О прелестное созданье,
От кого мне ждать наград
За любовь, за все страданья?
Не от вас ли, Соледад?
 
   За узорной решеткой окна напротив мигнула свеча. Над нею выступило из тьмы девичье лицо. Девушка, бросив быстрый взгляд на певца, снова отодвинулась в глубь комнаты. Но за то время, что взор ее облетал улицу, она успела увидеть Мигеля.
   — Какое прелестное создание! — прошептал тот.
   Девушка исчезла, улица снова утонула во мраке, даже звон гитары уже не в силах наполнить ее собой. Какую власть имеет красота! Как она волнует!
   Единственная сила, превышающая прочие, — молитва.
   Мигель, на коленях пред распятием, молится. Но в молитву его неотступно вплетаются образы архиепископа и потаскушки. Долго молился Мигель, но молитвы оказалось недостаточно. Она не заполнила его. Безразличие бесконечно повторяемых слов и фраз расхолаживает молящегося.
   Отказ от всего мирского, падре Трифон? Как это мало дает и сколь многого требует! Вон даже дон Викторио не отказывает себе…
   Снова подходит к окну Мигель.
   Певец закончил свою серенаду и ушел. На балкон, залитый лунным светом, вышла девушка, смотрит на окно Мигеля, но оно в тени.
   Знает Мигель — ему бы бежать от окна, разом стряхнуть искушение, а он стоит, как приклеенный.
   Он в смятении. Чувствует — кровь его обращается быстрее, мысли тонут в ощущении, какого он доселе не испытывал. Страстность натуры умножает силу этого чувства до судорог в горле. Ему хочется смотреть, все смотреть на эту деву, коснуться ее…

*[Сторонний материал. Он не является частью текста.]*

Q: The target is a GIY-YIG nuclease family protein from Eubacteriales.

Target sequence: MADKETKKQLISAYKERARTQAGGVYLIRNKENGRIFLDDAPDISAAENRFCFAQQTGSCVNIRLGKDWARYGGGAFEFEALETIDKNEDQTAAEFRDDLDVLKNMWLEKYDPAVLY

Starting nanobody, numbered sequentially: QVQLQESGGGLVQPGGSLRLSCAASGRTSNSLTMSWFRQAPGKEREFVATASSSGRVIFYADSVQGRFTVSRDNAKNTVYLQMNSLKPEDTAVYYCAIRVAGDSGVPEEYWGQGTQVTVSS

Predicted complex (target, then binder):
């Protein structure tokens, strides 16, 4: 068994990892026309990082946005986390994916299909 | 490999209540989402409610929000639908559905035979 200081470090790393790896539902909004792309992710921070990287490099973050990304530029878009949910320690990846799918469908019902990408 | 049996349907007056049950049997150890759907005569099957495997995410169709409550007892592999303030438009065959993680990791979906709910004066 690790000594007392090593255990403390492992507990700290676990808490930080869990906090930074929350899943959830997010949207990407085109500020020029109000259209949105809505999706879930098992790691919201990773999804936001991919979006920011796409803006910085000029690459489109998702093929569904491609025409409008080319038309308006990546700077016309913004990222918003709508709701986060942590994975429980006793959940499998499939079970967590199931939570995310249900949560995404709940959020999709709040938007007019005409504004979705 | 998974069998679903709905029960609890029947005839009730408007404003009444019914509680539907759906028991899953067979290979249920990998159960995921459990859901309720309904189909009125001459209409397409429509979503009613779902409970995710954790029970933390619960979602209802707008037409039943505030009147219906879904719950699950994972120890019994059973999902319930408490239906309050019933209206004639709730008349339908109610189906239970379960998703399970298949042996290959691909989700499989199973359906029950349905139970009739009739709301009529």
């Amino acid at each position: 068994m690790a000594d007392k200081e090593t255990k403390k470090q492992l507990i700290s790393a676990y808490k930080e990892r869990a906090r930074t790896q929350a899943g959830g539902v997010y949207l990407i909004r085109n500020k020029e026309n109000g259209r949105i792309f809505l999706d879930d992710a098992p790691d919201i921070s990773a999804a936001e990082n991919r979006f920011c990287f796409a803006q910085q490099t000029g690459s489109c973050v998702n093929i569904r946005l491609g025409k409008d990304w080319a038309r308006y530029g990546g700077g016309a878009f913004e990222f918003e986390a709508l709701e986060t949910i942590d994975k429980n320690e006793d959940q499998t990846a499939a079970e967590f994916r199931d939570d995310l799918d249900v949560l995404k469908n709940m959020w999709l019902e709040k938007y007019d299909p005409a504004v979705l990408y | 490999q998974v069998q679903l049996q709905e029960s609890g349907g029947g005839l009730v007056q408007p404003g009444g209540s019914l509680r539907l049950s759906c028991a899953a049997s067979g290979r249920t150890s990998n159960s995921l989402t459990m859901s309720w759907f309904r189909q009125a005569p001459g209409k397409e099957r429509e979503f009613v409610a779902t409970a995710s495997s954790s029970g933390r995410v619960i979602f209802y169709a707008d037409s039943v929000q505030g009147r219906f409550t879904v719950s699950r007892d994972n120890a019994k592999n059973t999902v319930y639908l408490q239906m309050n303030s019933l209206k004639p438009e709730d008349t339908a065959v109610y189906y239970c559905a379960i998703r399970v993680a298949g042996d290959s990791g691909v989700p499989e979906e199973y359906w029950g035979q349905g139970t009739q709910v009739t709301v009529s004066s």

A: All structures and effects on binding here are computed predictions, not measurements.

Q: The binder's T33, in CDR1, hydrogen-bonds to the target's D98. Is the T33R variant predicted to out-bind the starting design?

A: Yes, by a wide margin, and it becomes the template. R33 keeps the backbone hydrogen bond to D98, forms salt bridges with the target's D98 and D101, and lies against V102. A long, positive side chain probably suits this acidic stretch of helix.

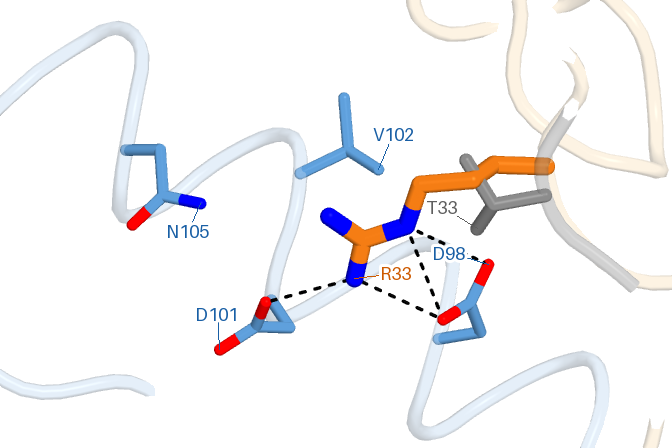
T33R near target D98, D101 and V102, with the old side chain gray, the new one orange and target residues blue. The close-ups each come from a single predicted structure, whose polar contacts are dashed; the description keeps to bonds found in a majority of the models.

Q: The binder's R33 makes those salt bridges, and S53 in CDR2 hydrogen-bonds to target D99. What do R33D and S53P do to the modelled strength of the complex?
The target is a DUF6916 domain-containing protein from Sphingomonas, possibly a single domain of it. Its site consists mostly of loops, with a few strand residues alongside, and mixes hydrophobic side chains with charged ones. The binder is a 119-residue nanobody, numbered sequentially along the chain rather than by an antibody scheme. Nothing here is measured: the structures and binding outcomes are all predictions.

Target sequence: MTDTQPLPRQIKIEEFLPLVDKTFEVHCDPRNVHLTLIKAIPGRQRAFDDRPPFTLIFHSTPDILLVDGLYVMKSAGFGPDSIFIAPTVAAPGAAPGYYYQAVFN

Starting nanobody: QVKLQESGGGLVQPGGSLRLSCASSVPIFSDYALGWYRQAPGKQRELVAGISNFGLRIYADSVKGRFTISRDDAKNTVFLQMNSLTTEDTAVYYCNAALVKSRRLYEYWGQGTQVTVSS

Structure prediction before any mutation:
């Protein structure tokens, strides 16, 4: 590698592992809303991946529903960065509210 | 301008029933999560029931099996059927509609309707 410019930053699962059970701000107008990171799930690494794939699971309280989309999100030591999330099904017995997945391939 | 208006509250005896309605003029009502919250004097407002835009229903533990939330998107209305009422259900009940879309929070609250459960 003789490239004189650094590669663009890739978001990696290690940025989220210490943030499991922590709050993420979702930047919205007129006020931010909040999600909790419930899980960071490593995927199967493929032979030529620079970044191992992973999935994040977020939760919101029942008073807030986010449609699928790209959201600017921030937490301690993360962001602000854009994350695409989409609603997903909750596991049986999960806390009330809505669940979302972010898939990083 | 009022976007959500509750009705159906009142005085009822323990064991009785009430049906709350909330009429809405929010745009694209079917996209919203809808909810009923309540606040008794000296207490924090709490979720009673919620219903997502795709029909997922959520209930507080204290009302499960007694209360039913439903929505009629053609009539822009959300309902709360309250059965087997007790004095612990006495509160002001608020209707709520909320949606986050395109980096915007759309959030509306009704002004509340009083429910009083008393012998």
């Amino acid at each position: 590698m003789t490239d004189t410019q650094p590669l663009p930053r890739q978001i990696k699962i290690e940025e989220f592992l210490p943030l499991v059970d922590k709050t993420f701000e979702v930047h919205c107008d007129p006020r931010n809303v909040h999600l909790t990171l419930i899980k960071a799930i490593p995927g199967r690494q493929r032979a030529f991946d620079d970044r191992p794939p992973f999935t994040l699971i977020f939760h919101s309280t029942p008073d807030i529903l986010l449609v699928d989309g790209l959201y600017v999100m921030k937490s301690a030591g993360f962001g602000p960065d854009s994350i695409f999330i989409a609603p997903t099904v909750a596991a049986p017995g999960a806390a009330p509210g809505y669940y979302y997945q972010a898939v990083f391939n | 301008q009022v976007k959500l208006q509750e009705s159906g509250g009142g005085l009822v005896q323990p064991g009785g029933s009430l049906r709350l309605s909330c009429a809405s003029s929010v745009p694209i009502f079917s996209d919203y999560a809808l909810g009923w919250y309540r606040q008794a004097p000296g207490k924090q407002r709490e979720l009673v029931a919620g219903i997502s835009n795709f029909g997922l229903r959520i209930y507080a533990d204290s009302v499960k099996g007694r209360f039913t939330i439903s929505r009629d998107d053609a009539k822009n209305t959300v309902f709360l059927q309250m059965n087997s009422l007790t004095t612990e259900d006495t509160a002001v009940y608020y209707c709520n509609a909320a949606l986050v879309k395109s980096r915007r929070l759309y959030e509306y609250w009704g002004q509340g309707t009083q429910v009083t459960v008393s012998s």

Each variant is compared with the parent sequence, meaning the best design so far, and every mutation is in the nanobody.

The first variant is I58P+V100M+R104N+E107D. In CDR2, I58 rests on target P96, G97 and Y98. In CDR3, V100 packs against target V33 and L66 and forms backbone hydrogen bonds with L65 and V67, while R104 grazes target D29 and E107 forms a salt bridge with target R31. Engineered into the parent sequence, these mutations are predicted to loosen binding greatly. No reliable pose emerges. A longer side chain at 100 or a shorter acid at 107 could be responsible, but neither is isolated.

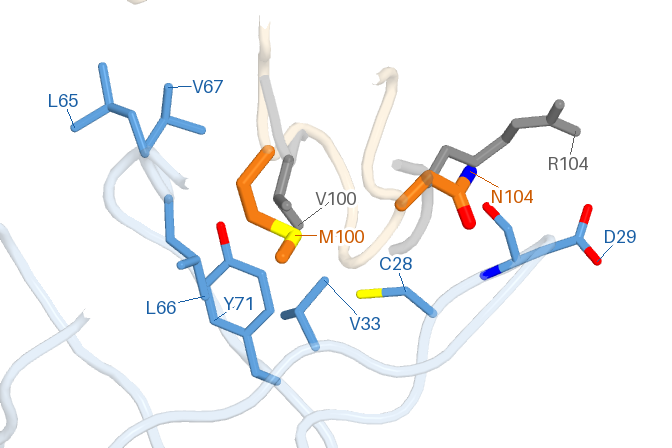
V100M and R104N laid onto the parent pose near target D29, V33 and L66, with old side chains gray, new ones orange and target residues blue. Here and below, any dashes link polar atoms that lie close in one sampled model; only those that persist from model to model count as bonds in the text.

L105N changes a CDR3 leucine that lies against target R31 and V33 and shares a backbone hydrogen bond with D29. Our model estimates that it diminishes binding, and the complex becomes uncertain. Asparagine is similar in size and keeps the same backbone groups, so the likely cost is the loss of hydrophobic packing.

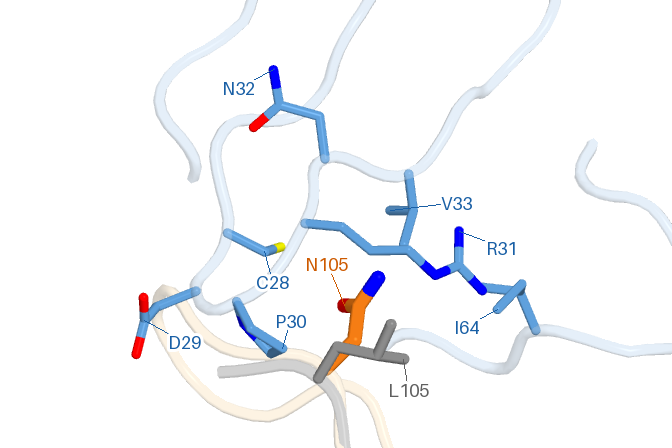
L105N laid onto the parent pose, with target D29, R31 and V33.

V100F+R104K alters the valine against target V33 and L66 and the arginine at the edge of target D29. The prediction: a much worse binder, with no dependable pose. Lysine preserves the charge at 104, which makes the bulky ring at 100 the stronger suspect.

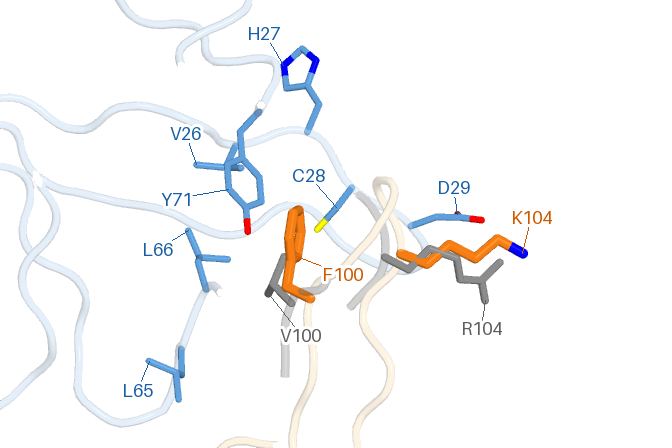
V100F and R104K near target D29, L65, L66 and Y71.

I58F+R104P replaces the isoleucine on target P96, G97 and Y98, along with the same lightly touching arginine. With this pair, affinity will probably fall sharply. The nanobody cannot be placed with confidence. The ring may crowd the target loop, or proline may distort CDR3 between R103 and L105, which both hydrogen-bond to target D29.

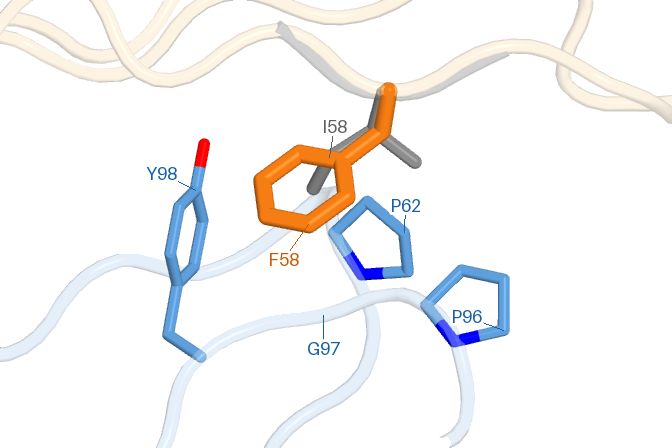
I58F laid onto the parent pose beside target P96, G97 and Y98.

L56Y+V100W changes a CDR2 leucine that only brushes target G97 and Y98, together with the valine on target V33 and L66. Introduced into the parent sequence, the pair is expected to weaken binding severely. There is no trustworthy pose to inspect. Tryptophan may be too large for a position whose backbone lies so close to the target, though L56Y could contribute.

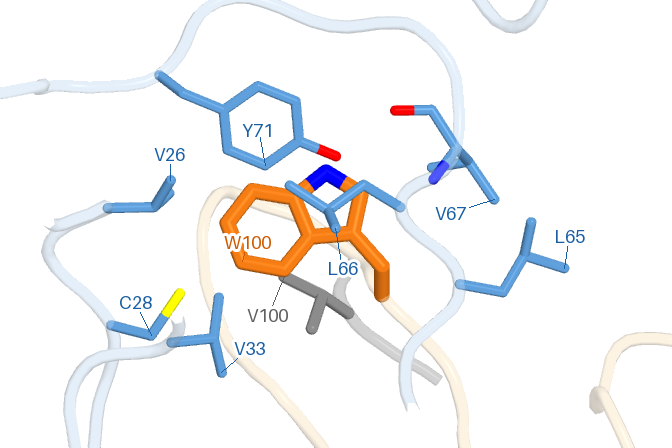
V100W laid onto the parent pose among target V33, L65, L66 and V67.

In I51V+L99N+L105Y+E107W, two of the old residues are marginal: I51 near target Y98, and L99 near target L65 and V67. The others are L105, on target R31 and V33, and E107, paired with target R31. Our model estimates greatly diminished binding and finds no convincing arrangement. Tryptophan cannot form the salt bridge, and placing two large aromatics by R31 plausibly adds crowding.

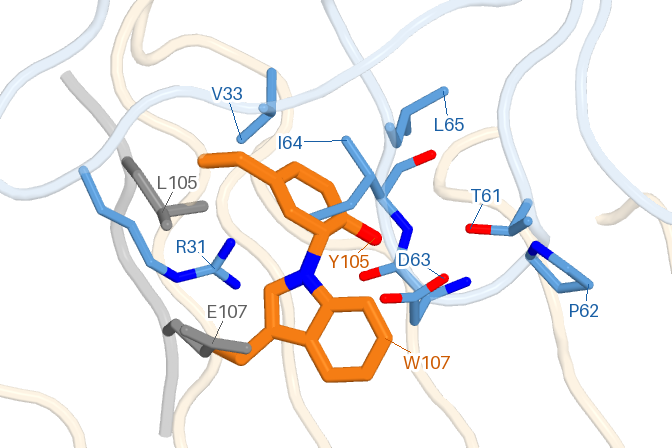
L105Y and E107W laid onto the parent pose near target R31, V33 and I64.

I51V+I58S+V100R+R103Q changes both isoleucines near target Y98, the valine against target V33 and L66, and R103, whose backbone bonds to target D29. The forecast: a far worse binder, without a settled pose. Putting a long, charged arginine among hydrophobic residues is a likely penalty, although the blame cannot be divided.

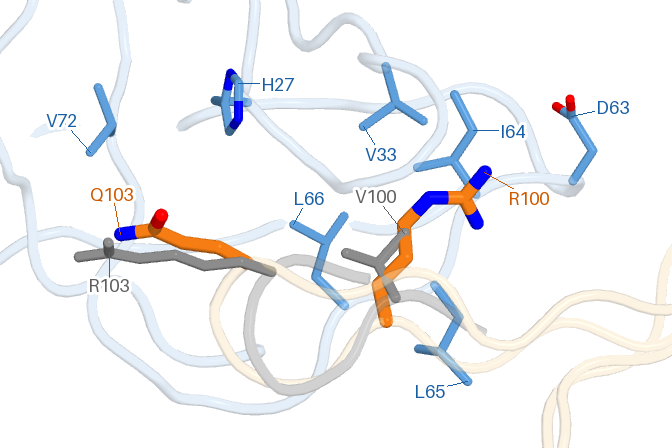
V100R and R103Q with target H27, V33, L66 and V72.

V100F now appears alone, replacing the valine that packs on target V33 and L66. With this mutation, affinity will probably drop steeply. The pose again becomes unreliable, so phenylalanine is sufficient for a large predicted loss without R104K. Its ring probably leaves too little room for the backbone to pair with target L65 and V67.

   Ужас! О чем я думаю? О чем мечтаю? Господи, спаси душу мою!
   Отойдя от окна, Мигель бросается на колени.
   Молится — упорно, жарко… Но архиепископ, балкон и девушка все нейдут из ума, молитва не помогает, судорожно выталкиваемые слова бессильны отогнать видение, которое стоит перед ним неотступно и все приближается, вот оно уже на расстоянии руки…
   Господи, я, которому суждено быть слугою твоим во все дни моей жизни, я жажду снова увидеть ту девушку, не могу без нее, не могу дышать без нее, жить! Мигель стонет в смятении. Что мне делать?
   Помоги мне, веди меня, боже, не дай погибнуть душе моей!
   Душная ночь придавила к ложу тело Мигеля, налегла на него, как туча на гору, не дает уснуть. С рассветом встает он, невыспавшийся, с разладом в душе, неспокойный.
   Он не слушает лекции в университете, забывает о молитве, вечером ускользает от приятелей, бежит из дому.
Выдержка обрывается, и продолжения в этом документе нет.